%%
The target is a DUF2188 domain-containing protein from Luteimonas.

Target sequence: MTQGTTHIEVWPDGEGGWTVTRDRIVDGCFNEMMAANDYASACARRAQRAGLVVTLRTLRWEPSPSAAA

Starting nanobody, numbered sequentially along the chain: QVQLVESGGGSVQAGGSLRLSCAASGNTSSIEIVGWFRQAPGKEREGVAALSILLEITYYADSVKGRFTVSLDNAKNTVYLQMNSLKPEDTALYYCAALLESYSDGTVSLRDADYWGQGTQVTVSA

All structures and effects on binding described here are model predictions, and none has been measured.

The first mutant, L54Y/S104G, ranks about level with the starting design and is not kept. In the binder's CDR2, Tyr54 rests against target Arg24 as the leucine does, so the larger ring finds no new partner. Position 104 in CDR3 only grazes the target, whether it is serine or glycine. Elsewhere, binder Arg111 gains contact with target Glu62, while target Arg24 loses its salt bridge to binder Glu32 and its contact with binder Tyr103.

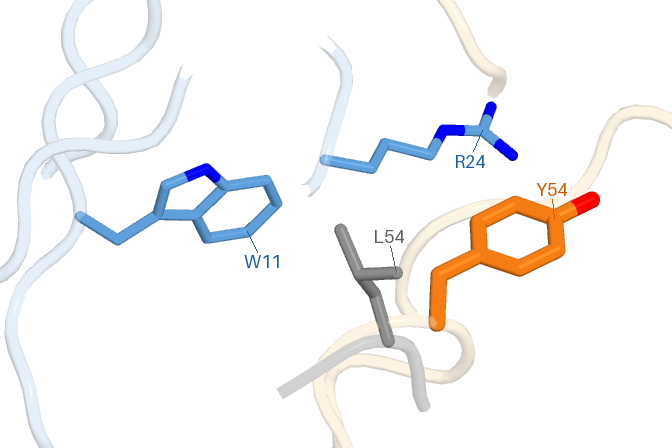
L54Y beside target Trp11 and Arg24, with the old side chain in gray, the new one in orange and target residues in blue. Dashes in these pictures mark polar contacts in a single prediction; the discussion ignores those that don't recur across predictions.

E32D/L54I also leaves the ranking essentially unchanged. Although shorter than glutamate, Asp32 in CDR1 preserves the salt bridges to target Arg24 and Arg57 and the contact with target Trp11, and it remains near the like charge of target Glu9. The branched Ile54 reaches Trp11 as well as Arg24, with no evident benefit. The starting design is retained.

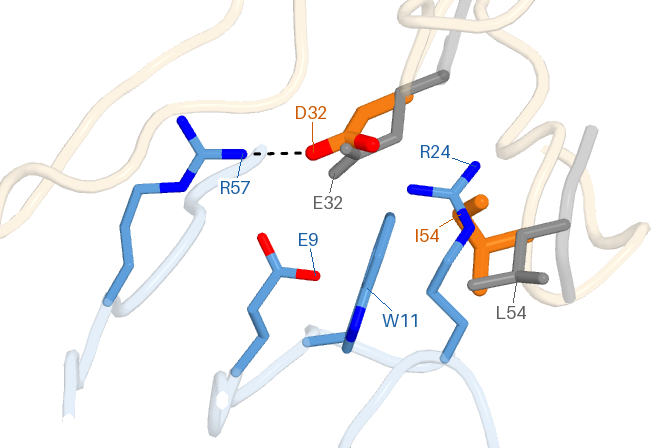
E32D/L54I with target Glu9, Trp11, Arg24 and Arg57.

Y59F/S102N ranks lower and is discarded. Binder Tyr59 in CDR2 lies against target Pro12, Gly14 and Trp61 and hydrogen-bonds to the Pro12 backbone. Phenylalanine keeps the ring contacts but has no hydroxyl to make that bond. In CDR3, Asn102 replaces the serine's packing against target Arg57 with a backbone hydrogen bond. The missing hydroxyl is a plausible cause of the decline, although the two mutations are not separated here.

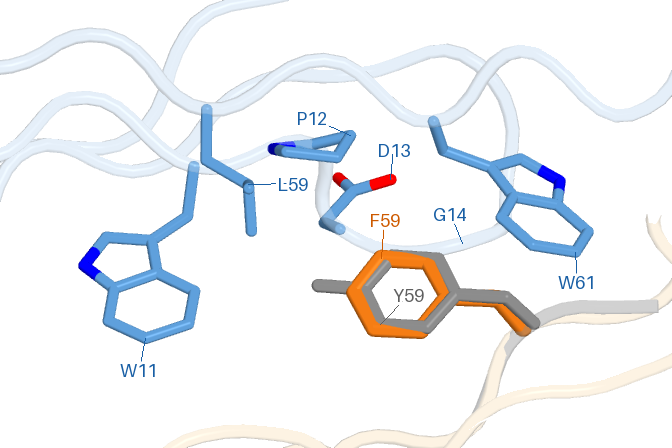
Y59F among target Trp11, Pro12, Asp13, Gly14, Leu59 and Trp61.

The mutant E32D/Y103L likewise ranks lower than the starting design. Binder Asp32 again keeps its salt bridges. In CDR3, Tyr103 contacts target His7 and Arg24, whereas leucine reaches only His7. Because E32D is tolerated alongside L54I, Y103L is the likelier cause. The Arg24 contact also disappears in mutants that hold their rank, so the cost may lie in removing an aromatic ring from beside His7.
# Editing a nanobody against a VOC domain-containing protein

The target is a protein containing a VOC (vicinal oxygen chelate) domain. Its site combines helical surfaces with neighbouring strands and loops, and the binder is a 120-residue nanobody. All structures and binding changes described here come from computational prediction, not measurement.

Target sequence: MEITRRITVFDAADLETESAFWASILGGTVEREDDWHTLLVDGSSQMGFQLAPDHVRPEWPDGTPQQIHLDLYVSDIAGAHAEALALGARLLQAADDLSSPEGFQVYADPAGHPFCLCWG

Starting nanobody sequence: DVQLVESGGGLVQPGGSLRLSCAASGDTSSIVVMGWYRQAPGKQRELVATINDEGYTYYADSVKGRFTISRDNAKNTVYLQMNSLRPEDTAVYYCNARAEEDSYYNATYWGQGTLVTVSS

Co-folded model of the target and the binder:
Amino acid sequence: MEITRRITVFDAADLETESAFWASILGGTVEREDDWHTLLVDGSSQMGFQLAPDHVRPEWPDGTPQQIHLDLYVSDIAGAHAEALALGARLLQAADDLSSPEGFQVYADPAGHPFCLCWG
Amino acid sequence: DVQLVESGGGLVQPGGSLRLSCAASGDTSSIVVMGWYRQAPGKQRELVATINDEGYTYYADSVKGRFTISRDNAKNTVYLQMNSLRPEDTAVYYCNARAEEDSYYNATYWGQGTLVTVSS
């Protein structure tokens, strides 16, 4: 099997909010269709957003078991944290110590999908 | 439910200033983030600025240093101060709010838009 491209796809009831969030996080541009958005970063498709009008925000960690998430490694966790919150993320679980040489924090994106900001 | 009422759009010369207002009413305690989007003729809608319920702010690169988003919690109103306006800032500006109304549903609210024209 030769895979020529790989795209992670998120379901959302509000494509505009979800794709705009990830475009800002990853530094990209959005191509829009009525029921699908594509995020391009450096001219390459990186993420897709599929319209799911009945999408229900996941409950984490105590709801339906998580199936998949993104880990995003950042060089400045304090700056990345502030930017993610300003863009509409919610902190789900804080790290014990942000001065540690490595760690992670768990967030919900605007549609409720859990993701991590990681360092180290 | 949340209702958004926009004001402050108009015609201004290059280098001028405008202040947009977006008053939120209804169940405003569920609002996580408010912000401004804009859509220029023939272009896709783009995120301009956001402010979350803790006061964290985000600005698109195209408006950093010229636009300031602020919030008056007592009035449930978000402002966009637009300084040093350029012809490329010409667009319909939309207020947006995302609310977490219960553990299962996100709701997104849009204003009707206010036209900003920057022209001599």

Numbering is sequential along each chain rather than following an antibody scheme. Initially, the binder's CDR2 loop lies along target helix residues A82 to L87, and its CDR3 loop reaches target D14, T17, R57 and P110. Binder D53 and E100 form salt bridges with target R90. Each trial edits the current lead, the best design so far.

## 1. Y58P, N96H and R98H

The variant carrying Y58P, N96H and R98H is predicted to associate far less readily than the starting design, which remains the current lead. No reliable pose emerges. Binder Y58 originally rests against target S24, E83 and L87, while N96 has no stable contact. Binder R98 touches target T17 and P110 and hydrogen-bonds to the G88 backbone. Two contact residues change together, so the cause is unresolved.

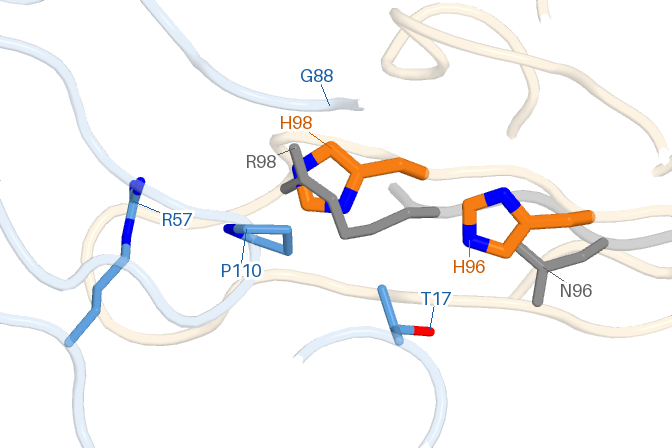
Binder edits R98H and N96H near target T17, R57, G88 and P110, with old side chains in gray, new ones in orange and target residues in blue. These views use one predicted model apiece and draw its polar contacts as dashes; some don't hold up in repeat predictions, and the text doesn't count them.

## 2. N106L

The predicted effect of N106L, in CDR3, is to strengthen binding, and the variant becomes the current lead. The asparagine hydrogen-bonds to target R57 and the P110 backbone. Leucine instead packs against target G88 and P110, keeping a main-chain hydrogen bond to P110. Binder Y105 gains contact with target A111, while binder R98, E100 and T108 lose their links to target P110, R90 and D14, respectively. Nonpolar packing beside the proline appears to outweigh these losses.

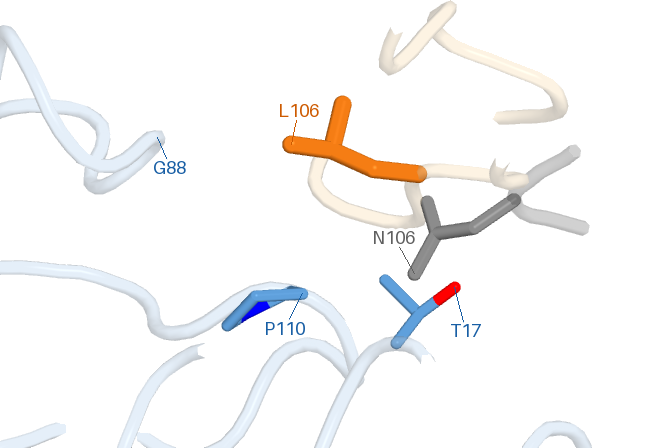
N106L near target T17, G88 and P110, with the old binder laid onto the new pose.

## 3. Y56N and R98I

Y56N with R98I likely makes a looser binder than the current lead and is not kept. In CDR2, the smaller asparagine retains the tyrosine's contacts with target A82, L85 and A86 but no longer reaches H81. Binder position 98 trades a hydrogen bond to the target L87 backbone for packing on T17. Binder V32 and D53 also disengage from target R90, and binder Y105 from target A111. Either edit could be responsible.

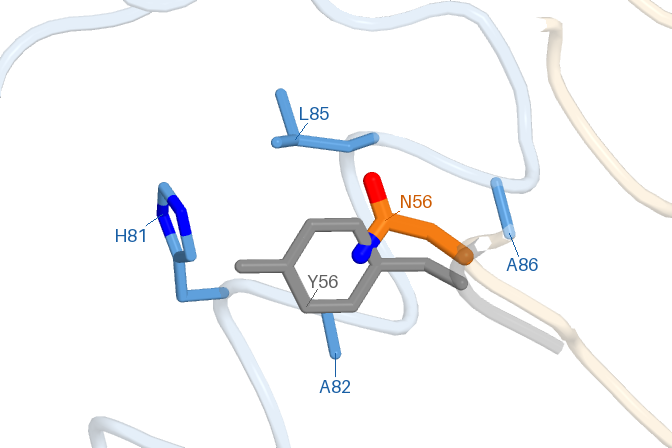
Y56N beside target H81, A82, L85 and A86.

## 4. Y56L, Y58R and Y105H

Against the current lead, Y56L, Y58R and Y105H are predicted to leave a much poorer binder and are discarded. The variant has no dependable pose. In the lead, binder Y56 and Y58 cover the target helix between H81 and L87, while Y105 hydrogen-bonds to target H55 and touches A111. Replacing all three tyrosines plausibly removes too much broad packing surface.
%%
[Your assignment] Look above for the line containing "N106L near target", then write out every line from there down to the line containing "## 4. Y56L, Y58R and Y105H", that line included, with no pictures.

[Expected answer]
N106L near target T17, G88 and P110, with the old binder laid onto the new pose.

## 3. Y56N and R98I

Y56N with R98I likely makes a looser binder than the current lead and is not kept. In CDR2, the smaller asparagine retains the tyrosine's contacts with target A82, L85 and A86 but no longer reaches H81. Binder position 98 trades a hydrogen bond to the target L87 backbone for packing on T17. Binder V32 and D53 also disengage from target R90, and binder Y105 from target A111. Either edit could be responsible.

Y56N beside target H81, A82, L85 and A86.

## 4. Y56L, Y58R and Y105H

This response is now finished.